While we believe the removal of power or fuel subsidies is in the right direction, it would also be useful to disseminate more clearly the measures to protect the welfare of the poor. As to the trade policies, there are concerns that the current set of measures rely more on administrative control over imports and it can have very negative medium to long-term effects.
The social protection system in Vietnam is not well developed. During the global economic crisis, Vietnam has quickly formulated and implemented economic stimulus measures and we did commend the government in doing so. But in fact, we are aware that such economic stimulus measures were, in a way, social protection measures as Vietnam needed to have a reasonable level of economic growth to absorb new entrants to the labour market in the absence of effective systems to address the issue of unemployment.
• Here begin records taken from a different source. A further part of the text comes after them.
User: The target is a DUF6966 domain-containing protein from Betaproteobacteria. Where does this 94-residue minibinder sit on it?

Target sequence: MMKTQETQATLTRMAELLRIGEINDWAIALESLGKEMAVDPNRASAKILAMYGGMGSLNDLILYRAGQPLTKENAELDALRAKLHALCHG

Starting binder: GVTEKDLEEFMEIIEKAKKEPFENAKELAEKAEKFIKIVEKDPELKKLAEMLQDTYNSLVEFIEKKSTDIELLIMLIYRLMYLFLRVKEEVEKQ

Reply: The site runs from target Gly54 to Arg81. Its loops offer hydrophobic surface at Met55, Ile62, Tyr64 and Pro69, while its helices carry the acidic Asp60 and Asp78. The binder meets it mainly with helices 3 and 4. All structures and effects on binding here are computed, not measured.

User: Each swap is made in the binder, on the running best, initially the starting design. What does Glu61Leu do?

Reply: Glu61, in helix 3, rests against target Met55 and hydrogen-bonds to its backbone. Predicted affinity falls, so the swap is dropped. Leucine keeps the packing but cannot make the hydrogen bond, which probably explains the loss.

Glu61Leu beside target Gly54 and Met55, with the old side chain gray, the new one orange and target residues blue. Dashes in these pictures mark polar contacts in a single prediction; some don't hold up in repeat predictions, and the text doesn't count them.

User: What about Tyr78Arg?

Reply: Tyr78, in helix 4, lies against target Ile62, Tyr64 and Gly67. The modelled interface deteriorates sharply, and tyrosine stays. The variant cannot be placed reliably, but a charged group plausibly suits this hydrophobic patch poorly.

In order for Vietnam to improve its resilience, it is important to develop a good social protection system so that the government does not have to rely on growth policies in the context of unfavourable macroeconomic climate. We have been repeatedly emphasising the importance of improved transparency, or the availability of economic and financial data and information. In anticipation of continued inflation, people buy US dollars and gold to protect the value of their assets, putting the pressure on the value of the Vietnamese currency and reducing foreign exchange reserves. As the prices of things are going up, people tend to think of increasing the prices of what they sell, resulting in spiral inflation driven by psychological factors.
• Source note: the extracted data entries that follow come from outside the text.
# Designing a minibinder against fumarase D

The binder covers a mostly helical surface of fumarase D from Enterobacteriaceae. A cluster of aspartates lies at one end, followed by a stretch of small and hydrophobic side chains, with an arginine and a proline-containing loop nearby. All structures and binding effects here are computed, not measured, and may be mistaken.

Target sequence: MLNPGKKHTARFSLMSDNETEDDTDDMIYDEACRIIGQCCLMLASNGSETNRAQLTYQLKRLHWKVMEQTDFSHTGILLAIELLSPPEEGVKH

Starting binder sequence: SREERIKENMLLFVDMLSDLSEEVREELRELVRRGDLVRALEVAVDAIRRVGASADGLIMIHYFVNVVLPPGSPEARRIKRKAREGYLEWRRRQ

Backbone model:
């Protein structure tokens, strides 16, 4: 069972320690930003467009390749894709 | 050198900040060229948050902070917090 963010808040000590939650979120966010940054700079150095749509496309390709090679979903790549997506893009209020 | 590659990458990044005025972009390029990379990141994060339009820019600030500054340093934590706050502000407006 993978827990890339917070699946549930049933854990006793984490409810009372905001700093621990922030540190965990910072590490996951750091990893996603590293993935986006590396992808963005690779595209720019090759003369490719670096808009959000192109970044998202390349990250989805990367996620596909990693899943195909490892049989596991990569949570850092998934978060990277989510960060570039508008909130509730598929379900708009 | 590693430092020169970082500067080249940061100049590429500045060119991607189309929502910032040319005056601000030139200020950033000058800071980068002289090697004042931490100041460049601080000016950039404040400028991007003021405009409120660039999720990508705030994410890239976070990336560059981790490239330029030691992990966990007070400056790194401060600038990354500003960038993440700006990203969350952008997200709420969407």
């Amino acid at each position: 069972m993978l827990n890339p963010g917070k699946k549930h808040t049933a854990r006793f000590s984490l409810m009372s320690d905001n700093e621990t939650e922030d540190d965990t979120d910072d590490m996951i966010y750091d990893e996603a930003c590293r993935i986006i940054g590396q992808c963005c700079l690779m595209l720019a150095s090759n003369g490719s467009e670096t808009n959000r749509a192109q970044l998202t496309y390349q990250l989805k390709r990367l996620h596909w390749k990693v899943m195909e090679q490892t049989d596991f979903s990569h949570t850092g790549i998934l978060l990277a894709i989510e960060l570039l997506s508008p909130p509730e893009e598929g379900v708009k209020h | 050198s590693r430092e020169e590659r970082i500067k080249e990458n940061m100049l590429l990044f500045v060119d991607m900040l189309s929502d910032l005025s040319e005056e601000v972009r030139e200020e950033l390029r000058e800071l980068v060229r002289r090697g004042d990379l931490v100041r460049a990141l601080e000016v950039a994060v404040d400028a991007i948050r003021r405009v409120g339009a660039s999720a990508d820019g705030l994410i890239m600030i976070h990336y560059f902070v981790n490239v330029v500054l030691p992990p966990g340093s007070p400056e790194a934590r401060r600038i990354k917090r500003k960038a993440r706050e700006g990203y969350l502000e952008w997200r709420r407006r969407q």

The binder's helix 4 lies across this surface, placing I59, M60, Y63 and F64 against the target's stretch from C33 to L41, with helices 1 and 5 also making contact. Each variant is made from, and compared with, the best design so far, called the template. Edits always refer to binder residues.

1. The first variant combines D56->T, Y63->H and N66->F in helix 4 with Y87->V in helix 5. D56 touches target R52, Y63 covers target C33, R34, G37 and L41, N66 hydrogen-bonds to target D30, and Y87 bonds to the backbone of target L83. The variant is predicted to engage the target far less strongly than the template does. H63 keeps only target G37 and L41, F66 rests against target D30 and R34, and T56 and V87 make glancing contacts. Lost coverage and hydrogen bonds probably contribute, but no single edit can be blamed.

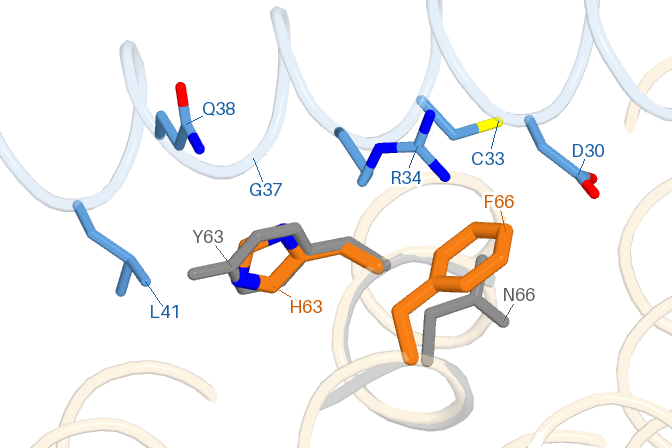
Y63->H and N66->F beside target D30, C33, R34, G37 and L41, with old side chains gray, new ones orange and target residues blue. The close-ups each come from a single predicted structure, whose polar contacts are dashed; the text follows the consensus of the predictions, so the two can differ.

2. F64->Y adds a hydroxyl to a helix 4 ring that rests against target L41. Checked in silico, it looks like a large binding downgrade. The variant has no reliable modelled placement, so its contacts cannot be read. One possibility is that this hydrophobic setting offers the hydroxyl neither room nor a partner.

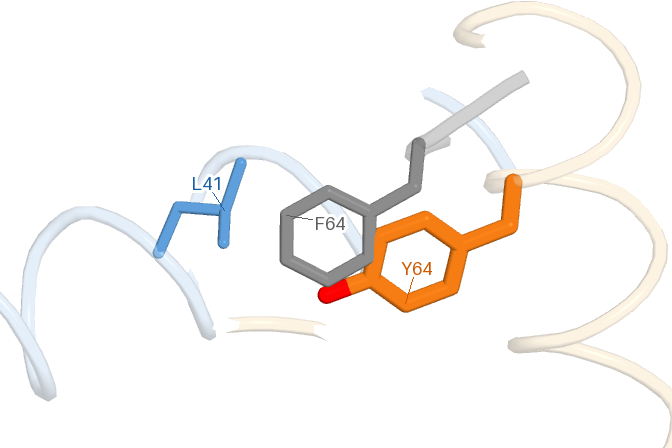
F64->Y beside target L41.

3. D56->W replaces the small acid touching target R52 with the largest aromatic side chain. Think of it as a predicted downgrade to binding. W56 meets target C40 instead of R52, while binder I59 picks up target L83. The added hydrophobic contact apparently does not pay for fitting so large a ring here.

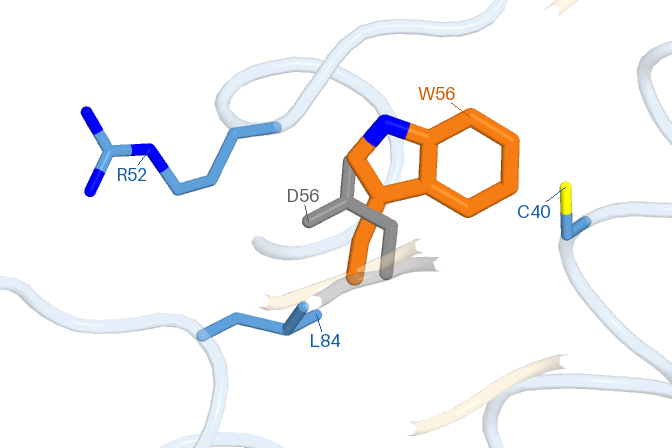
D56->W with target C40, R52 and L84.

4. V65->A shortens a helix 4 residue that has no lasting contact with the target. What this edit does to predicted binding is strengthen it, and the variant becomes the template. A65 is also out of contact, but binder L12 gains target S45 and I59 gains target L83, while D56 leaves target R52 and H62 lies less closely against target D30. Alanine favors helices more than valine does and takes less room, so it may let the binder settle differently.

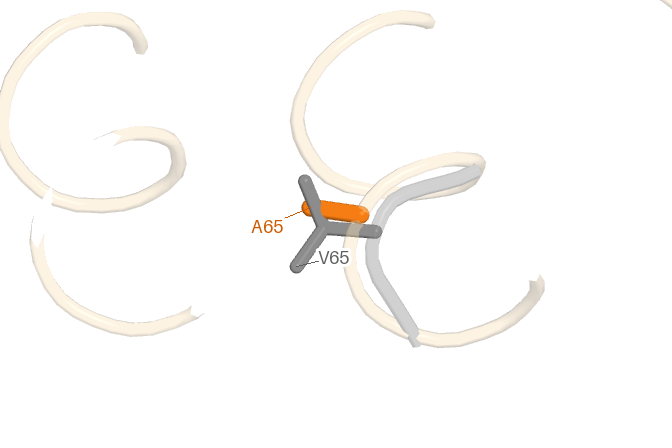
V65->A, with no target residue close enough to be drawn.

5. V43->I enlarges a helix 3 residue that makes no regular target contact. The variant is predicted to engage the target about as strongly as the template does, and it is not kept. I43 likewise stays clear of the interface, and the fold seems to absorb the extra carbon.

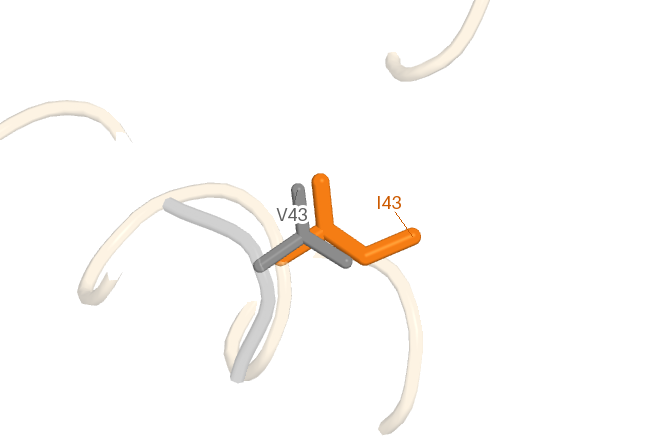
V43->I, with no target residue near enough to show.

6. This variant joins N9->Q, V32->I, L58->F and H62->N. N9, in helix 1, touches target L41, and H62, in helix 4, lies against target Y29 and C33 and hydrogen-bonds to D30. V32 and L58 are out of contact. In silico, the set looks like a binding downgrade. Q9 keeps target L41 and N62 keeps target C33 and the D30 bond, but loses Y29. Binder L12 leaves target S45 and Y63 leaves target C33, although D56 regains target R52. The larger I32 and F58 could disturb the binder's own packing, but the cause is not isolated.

While we welcome the government’s plan to improve availability of statistical information in the near future, it would be useful to advance the schedule and also deepen the scope of such an initiative. The unfortunate reality is that the efforts to control inflation and restore macroeconomic stability can hardly be achieved without a pain. And as the efforts to restore macroeconomic stability would require fundamental reforms of economic institutions, it would also require great courage and determination. Vietnam should pursue effective implementation of Resolution 11, and also embark on fundamental reforms of economic institutions, in order for Vietnam to successfully avoid middle income country traps, and to realise its full potentials to further transform the country to have higher value-added.
The key in this regard must be to improve the overall efficiency of the Vietnamese economy to enable Vietnam’s deeper participation in the regional and global value chains. We also hope that Vietnam will continue to pay particular attention to the welfare of its people, because, after all, the socio-economic development of Vietnam should benefit all the Vietnamese people including the poor.